A mechanism connecting retired and semi-retired psychologists with community organizations that could use their services wouldn't necessarily have to be psychology-specific, she adds: "It just needs to make the connections these professionals need to keep contributing."

  • Breaking language boundaries. Teaching positions in Moscow, Istanbul and Mexico have exposed Halpern to the challenges and benefits of doing psychological work across cultures and languages, and to the complexities of prejudices across language groups and national borders. Stemming from those experiences, Halpern is working to have scholarly materials on prejudice translated into multiple languages.

"We can make a contribution just by ensuring that materials that already exist on the nature of prejudice are usable in multiple countries and cultures," she says.

With financial assistance from government and private funding institutions outside APA, Halpern hopes to develop a database of translated materials that will allow a world discourse on the issue of prejudice. The materials would then be available on the Web for distribution to psychologists throughout the world.

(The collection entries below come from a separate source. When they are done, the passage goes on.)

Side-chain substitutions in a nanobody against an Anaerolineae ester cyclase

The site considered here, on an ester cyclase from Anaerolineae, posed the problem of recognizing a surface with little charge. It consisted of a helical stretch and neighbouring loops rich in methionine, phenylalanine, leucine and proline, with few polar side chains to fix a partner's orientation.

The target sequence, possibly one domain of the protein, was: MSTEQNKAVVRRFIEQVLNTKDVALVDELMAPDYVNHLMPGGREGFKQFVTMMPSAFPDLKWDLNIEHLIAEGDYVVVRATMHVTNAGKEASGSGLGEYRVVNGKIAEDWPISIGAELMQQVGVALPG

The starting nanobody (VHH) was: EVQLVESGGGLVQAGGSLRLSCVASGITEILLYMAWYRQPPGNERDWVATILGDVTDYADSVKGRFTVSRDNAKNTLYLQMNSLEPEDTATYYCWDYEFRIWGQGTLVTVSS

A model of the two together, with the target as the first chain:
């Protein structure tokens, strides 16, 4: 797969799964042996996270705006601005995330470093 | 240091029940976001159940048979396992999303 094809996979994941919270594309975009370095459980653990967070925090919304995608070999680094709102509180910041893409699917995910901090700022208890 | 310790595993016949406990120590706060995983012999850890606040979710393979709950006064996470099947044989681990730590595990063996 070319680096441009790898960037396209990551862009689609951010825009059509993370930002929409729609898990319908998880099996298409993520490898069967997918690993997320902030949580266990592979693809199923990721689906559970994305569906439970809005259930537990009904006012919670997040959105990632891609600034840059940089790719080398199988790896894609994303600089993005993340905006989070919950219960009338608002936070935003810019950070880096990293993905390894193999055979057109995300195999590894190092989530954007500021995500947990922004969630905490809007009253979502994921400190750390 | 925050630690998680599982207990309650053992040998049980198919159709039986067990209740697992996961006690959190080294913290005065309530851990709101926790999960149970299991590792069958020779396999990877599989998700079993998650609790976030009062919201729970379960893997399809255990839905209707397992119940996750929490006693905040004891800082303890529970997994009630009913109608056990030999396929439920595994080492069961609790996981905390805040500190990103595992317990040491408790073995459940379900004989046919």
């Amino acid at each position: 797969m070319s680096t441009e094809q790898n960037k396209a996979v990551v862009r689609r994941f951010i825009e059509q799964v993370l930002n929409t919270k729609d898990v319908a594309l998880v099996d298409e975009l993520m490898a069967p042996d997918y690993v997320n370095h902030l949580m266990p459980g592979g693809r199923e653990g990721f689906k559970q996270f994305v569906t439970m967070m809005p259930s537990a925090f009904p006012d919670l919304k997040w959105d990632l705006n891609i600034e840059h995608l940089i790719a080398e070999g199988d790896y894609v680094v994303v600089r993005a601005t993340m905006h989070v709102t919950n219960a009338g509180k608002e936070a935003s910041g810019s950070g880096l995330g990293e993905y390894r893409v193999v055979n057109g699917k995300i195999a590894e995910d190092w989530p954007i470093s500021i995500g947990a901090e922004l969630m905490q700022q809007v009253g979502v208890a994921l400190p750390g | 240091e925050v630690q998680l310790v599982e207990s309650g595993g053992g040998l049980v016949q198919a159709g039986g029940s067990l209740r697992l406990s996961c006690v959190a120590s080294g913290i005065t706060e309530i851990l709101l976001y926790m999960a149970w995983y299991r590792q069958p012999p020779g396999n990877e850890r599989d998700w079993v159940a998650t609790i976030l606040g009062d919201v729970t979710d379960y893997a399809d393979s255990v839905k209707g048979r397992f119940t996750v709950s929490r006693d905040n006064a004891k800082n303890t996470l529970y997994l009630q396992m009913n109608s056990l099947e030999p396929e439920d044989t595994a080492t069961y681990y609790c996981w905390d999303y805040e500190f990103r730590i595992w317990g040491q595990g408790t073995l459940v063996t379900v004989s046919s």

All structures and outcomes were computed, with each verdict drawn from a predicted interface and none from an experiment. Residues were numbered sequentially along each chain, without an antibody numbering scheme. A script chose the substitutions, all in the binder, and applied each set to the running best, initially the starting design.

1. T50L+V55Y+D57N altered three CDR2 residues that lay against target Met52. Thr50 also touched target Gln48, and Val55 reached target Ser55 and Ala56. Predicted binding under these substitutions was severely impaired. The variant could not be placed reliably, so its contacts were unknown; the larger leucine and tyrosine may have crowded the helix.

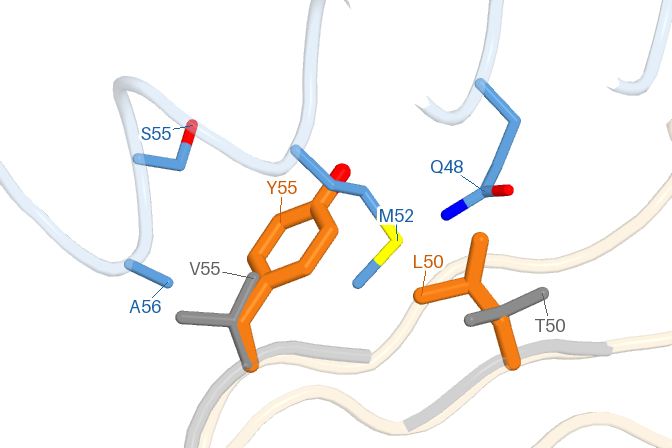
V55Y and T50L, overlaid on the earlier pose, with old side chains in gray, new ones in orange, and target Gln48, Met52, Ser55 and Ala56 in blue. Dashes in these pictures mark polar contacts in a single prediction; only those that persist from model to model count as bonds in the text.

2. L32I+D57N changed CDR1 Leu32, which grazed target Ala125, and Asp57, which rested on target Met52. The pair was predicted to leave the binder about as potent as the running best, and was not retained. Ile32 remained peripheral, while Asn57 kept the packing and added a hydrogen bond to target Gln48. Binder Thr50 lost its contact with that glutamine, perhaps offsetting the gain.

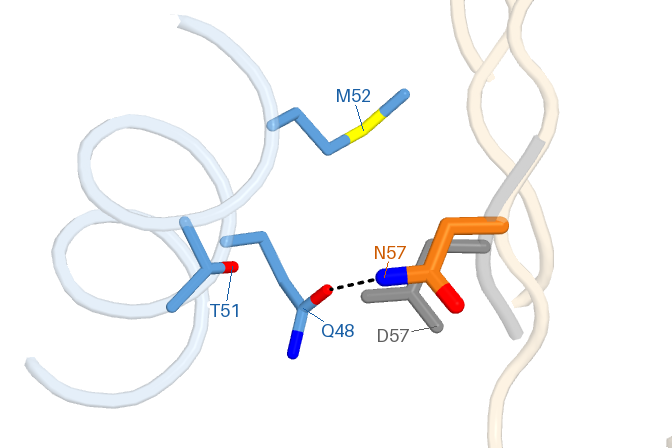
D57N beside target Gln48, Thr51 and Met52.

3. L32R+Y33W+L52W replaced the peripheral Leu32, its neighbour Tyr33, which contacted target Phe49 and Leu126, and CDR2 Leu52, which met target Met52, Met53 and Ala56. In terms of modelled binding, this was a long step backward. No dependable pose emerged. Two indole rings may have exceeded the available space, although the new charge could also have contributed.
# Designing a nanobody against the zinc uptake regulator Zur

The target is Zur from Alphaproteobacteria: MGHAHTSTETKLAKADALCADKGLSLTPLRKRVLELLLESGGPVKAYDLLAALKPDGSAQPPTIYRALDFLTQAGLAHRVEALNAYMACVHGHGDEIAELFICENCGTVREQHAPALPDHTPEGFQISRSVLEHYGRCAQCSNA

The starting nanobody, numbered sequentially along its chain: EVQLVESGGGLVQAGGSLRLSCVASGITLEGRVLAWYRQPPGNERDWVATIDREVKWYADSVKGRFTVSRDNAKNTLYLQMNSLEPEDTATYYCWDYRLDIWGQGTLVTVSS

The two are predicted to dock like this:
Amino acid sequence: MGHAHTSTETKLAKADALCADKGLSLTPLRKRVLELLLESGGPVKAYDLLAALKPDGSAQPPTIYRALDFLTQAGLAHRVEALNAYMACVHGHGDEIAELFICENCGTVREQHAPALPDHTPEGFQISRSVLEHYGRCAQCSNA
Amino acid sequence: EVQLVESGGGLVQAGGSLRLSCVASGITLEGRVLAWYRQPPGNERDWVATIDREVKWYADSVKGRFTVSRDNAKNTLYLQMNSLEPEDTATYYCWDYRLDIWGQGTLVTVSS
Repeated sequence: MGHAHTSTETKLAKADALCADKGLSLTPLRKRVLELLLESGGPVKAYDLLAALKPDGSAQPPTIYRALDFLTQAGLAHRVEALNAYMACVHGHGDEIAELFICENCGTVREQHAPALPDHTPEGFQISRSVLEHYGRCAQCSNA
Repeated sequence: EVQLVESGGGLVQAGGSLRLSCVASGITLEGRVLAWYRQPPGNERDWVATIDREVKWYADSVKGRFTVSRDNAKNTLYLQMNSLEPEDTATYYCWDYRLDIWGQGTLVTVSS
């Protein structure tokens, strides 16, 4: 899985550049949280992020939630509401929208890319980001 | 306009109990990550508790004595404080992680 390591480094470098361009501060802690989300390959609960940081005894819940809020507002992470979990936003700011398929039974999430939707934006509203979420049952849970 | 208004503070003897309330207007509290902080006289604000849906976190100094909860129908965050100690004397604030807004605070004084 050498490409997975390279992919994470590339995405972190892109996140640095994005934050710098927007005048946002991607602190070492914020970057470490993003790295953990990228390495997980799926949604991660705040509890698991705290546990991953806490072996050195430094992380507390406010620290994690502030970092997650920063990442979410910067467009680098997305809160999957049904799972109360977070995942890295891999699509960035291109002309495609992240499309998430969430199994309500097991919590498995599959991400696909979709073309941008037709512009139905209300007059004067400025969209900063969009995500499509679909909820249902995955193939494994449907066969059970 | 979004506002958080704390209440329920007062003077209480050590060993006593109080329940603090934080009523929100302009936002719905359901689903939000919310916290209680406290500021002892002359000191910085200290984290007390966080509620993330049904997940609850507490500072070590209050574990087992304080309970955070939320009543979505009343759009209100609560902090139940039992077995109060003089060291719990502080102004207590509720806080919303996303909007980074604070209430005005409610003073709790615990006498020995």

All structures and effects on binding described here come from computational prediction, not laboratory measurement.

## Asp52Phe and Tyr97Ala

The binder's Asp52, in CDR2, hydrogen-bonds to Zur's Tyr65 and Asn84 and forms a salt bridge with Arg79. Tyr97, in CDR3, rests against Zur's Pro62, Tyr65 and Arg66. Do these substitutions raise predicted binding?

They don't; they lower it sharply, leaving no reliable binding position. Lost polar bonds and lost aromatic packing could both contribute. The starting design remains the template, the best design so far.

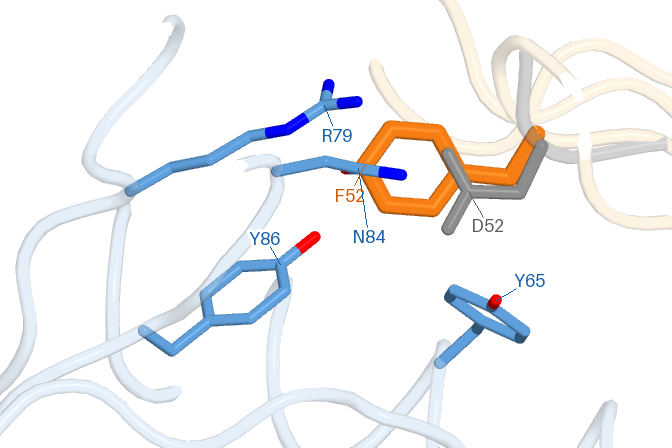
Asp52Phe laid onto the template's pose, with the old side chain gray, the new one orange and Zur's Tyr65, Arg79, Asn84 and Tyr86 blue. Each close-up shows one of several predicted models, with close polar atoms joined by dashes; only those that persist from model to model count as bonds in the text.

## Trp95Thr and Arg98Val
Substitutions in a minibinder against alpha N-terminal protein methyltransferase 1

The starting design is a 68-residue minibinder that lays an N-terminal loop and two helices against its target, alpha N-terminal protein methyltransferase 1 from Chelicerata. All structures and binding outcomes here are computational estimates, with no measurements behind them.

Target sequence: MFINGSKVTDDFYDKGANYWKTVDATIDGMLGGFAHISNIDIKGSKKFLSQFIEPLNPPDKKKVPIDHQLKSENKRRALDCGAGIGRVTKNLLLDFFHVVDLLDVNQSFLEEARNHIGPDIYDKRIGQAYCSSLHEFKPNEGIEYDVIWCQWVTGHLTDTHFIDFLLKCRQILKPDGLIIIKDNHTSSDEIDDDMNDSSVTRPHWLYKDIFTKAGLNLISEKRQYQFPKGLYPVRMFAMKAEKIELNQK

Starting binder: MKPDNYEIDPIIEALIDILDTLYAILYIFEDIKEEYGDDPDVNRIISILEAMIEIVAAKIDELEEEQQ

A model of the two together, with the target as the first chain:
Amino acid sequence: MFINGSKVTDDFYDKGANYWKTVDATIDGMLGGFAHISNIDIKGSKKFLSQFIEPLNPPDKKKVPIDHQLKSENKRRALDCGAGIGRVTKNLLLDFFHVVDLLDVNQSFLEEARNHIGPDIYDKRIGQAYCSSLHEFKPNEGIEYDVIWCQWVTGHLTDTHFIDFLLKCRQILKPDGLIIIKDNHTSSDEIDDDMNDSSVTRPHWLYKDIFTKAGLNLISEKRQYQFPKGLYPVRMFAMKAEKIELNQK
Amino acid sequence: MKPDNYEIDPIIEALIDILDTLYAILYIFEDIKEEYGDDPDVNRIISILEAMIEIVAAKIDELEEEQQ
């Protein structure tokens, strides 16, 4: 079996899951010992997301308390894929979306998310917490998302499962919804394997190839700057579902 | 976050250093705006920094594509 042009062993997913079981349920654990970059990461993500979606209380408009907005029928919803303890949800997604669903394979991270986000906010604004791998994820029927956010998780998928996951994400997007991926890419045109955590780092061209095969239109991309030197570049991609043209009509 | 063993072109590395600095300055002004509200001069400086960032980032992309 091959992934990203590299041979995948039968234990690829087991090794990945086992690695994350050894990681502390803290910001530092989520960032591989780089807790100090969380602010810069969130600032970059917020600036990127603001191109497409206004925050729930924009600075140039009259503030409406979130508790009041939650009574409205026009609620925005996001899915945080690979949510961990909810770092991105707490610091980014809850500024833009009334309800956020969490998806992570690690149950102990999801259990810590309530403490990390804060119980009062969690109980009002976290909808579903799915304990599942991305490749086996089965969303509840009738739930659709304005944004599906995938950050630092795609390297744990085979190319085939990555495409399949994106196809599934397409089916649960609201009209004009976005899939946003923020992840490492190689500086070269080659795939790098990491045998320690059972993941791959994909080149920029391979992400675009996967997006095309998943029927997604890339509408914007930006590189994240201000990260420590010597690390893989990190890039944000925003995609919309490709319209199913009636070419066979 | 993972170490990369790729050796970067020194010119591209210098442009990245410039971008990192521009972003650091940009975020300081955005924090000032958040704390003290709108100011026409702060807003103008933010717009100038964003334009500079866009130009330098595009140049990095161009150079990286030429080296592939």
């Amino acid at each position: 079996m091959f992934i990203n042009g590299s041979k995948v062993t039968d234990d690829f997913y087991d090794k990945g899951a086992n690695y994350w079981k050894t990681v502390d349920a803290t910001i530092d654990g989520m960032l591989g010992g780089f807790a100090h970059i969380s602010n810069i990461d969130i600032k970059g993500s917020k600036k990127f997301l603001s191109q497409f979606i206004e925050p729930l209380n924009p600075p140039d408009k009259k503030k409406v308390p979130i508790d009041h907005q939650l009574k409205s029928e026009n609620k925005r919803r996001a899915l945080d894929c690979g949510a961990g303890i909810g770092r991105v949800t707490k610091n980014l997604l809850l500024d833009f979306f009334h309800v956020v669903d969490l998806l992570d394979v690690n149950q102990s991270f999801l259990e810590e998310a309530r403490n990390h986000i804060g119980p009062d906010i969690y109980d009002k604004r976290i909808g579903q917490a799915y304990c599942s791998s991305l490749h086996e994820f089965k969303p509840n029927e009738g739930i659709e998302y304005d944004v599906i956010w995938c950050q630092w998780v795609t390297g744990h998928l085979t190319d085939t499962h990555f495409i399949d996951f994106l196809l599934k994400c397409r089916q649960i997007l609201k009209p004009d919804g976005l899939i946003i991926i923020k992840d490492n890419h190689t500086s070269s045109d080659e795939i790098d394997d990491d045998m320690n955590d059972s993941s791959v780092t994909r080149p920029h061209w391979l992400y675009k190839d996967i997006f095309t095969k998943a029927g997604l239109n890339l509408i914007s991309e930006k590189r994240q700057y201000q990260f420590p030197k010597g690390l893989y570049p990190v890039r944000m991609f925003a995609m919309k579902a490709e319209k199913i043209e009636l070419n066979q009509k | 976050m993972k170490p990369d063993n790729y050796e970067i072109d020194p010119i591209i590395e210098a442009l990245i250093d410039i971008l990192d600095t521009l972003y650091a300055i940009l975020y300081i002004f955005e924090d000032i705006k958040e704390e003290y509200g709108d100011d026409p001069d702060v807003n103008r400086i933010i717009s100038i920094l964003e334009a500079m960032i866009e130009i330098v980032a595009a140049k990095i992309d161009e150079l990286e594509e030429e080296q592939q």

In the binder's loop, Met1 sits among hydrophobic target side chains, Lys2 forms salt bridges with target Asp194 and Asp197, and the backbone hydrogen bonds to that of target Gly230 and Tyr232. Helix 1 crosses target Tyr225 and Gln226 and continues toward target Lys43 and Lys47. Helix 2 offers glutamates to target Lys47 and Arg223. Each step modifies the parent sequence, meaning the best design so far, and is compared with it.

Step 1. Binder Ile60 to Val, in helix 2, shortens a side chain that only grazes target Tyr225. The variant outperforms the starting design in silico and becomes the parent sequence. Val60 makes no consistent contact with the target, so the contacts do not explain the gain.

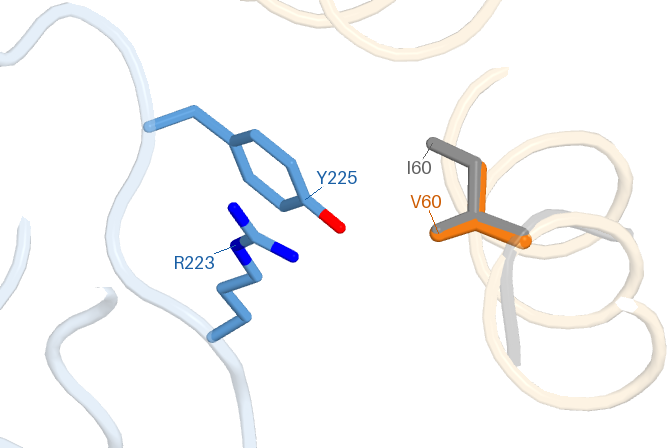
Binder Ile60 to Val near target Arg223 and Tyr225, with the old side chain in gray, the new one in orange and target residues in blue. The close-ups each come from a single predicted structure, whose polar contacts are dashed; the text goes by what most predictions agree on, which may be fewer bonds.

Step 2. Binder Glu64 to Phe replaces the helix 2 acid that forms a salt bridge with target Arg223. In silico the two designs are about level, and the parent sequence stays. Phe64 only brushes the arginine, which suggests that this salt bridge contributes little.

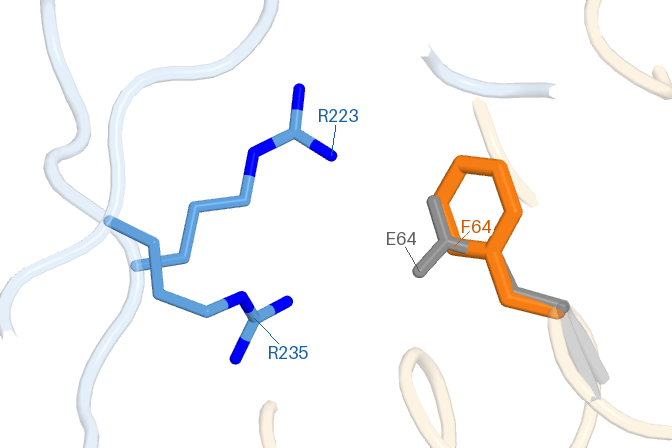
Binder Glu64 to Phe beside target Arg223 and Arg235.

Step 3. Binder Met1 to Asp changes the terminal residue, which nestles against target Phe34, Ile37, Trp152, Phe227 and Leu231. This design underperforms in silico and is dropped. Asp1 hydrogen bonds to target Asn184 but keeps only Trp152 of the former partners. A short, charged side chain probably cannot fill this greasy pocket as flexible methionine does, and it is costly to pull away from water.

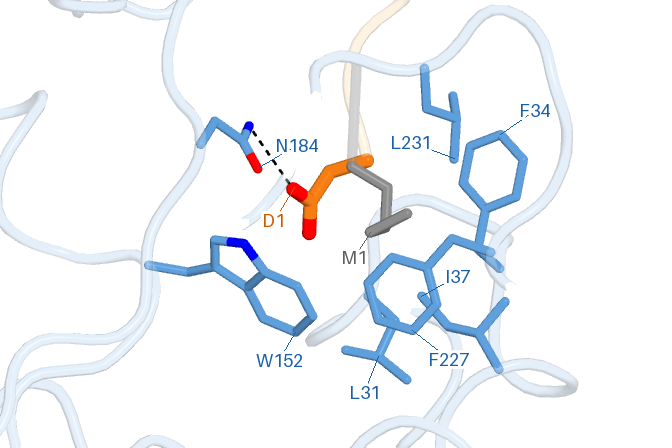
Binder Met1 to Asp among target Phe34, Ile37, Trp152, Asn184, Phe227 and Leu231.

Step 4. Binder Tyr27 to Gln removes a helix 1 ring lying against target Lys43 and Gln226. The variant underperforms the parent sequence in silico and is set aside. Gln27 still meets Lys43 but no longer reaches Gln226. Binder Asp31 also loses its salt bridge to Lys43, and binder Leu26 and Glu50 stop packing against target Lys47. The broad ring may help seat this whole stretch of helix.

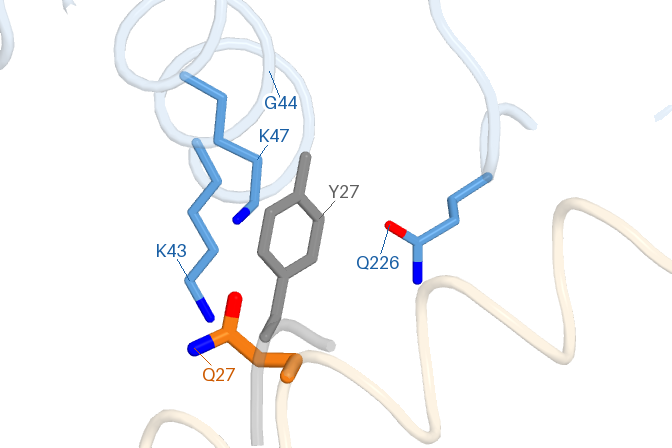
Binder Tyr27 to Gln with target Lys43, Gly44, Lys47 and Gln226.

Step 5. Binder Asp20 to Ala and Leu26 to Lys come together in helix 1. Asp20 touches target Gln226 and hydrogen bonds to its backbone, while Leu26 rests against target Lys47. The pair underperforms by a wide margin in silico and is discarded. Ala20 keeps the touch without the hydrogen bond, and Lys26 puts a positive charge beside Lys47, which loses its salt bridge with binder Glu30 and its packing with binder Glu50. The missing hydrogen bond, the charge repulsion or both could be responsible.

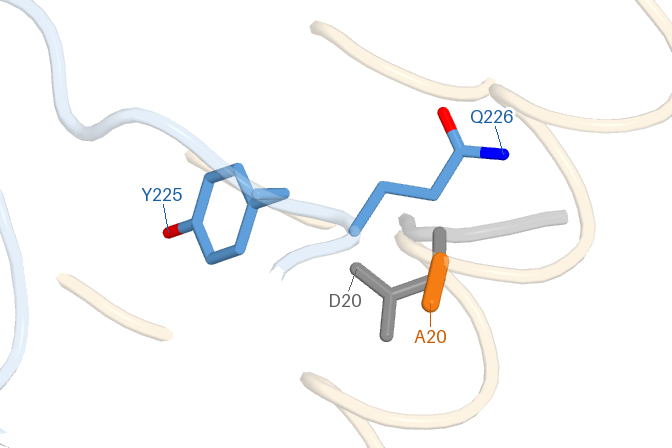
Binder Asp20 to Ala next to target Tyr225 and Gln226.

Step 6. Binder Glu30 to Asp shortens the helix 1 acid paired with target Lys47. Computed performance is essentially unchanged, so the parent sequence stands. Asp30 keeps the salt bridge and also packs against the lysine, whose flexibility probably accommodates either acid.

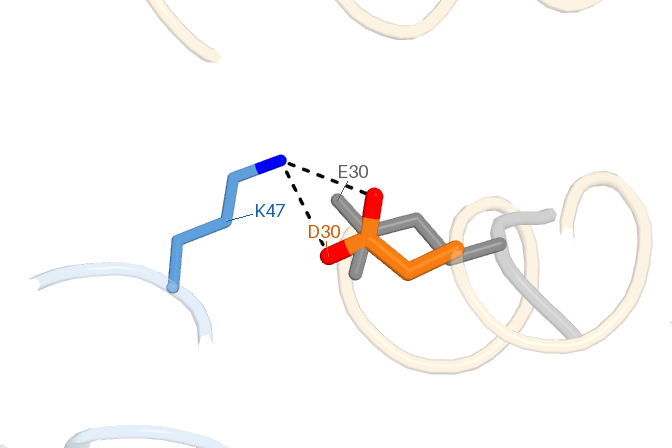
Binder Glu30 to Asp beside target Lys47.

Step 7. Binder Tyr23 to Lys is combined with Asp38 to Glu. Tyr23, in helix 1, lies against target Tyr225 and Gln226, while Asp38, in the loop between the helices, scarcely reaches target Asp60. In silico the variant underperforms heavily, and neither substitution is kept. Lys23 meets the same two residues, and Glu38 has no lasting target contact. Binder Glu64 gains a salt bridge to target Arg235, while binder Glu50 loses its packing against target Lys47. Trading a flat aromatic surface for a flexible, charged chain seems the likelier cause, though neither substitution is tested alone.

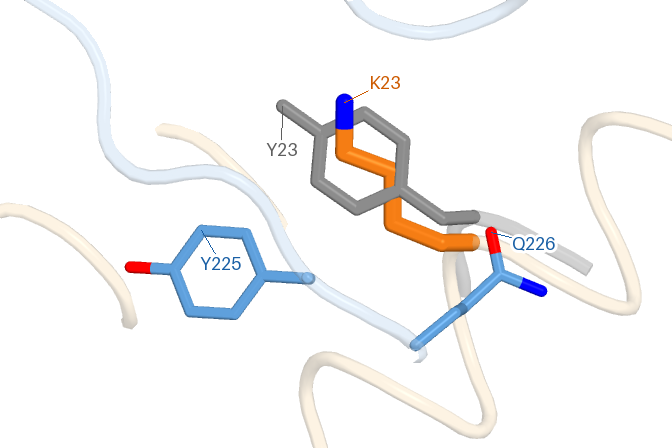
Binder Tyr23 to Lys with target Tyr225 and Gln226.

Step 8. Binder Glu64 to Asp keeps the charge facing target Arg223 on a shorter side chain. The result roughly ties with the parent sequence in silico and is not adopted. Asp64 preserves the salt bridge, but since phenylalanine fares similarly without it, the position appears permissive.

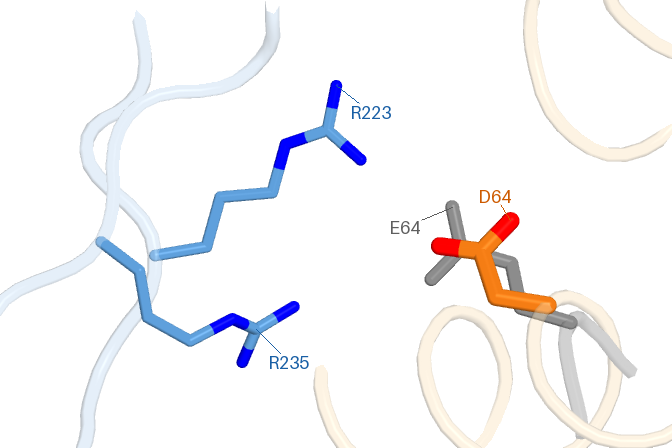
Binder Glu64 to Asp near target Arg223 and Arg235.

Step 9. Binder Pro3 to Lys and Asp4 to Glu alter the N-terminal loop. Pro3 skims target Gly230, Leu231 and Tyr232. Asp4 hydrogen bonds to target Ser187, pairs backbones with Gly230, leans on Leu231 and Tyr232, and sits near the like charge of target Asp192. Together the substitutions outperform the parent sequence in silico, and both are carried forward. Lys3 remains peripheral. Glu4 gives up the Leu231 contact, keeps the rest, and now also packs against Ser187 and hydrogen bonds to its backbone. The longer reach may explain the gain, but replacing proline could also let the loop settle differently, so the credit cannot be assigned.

If additional funding is obtained, she plans to find materials that are not currently available in English and have them translated into English and other languages so, she says, "that we can learn from each other and begin an international dialogue designed with the lofty goal of enhancing our understanding of and reducing the incidence of prejudice world-wide. It's an advancement for people to think about the science of studying prejudice in different cultures," she says. "And there would be a benefit for English speakers in seeing how other cultures tackle tricky and often ugly issues of prejudice. I have found that sometimes Americans think we invented prejudice and are surprised to find that it is a world-wide phenomenon that needs a global approach to fit our ever shrinking world."